I still love discovering hidden gems, shopping and dining local, finding live music, attending festivals, checking out fun things to do, and having random adventures. But I’ve learned that travel is far richer when we are curious about the people, cultures, histories, and systems that shape the places we visit. That’s what “understanding the world beyond postcards” means. Not just seeing new places. Understanding them. And hopefully helping other women do the same.

Experiencing The World Beyond Postcards And Tourist Attractions
Because one of the greatest gifts that travel offers us is that chance to experience different cultures, traditions, and ways of life in the places we visit. So I think that truly experiencing the destinations we visit means learning about the people who live there, the issues they care about, the history that shaped them, and the policies and systems that influence their daily life. Travel makes us more informed, more empathetic, more curious and more connected to the World around us.

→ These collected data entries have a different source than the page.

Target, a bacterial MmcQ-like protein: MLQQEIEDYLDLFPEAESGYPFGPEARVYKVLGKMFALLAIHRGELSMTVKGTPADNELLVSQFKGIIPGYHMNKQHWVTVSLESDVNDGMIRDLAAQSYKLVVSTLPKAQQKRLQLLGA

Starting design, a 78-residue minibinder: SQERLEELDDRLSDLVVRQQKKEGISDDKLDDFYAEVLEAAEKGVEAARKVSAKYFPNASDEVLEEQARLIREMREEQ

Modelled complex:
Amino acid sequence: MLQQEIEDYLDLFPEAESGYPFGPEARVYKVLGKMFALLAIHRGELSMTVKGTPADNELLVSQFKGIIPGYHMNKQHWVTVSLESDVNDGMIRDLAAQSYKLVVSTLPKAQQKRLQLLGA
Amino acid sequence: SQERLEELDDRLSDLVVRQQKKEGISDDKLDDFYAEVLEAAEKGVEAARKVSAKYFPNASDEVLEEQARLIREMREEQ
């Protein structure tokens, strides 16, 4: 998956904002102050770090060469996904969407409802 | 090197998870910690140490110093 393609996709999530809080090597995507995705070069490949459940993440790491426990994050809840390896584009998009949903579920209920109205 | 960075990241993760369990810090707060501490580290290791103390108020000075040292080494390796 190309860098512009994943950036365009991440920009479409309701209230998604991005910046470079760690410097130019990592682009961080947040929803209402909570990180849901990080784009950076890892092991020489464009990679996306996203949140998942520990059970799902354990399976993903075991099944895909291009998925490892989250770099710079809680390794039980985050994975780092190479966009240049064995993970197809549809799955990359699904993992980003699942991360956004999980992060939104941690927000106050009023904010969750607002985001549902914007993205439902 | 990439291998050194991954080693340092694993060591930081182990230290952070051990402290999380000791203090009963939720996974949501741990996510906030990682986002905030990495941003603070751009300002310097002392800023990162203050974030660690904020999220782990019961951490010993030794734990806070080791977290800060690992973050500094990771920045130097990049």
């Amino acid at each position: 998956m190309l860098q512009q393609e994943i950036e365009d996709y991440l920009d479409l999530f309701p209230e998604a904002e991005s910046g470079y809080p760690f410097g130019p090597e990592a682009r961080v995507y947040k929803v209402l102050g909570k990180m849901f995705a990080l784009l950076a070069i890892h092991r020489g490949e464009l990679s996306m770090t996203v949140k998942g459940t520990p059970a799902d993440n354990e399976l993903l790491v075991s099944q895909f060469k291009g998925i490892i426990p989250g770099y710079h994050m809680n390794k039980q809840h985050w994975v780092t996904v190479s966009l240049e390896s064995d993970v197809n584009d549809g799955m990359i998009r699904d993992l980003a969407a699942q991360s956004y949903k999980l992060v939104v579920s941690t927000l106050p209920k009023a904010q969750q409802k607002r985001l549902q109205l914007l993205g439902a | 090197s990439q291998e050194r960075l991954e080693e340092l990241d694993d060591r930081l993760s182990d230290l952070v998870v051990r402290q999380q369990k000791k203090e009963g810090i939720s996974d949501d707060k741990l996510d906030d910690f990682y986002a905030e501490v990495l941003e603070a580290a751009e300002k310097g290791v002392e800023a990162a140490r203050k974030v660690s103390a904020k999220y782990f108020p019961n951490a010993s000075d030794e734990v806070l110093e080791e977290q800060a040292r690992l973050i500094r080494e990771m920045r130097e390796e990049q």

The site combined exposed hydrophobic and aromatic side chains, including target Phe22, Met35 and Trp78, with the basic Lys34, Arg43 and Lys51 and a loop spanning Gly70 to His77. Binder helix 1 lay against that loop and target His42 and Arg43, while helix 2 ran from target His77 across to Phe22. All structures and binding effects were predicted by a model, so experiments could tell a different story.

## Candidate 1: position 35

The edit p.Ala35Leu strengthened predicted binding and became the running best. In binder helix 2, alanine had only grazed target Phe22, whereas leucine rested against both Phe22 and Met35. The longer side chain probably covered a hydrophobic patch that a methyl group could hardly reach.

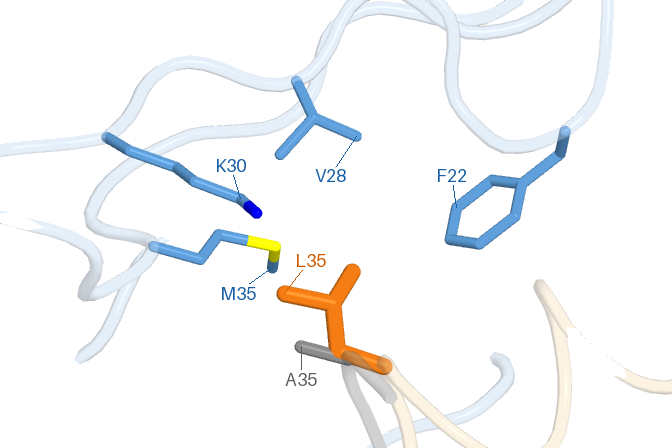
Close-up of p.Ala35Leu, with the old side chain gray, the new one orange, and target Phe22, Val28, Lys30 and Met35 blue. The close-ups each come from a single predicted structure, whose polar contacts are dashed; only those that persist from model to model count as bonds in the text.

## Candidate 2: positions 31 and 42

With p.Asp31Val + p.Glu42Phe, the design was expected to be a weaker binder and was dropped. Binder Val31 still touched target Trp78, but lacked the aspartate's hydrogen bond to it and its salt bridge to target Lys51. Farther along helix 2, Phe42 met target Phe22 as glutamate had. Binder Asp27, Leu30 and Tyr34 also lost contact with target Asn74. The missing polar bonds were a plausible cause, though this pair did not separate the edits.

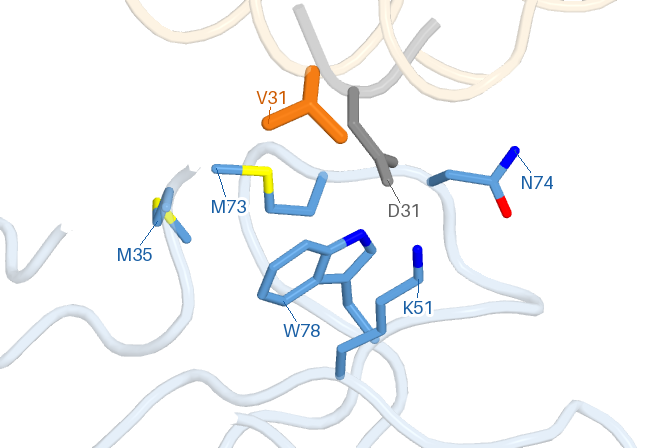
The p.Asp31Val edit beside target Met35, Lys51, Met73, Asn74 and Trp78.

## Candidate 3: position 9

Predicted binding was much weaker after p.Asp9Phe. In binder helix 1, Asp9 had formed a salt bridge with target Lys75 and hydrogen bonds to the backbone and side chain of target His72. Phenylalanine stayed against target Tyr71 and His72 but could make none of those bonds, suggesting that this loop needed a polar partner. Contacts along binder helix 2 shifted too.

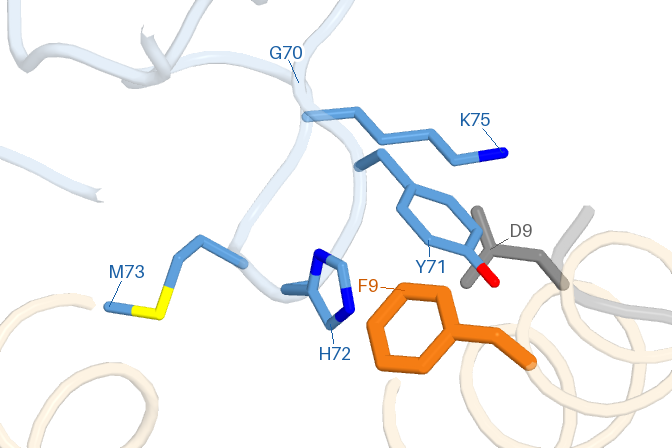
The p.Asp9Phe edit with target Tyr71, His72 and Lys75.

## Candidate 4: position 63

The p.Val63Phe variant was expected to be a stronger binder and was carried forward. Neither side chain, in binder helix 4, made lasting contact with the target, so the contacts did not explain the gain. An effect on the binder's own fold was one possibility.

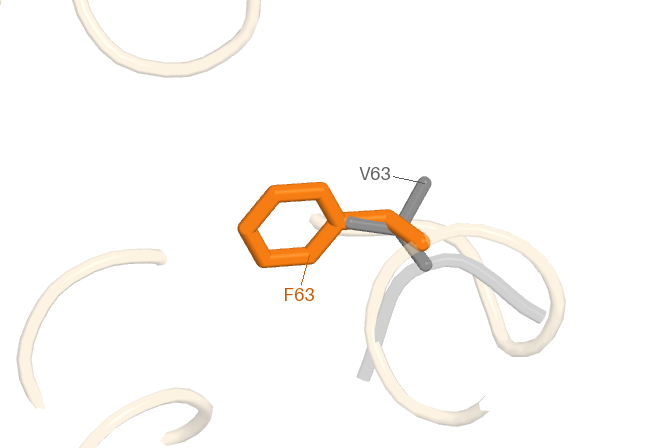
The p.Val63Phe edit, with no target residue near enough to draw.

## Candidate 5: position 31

This blog has evolved because I realized that travel had taught me how to navigate unfamiliar places and living abroad had taught me how to navigate unfamiliar systems confidently. In more recent years, I started getting more intentional about following politics and current events which has helped me to better understand how heavily politics influences our travel experiences. So on This Brit’s Life, you’ll find practical solo travel guides, advice for navigating life abroad, informative content and resources about the political and social issues that influence our lives, rights, safety, and opportunities. All of these topics belong here because they all support the same mission: helping women confidently navigate the world.
Whether that’s learning how to take your first solo trip, figuring out how to move to move to a new country or understanding the political and social issues that affect our rights, opportunities, safety, and daily lives. It’s all about moving through the world with greater confidence. And the more we understand the world, the more confidently we can explore it.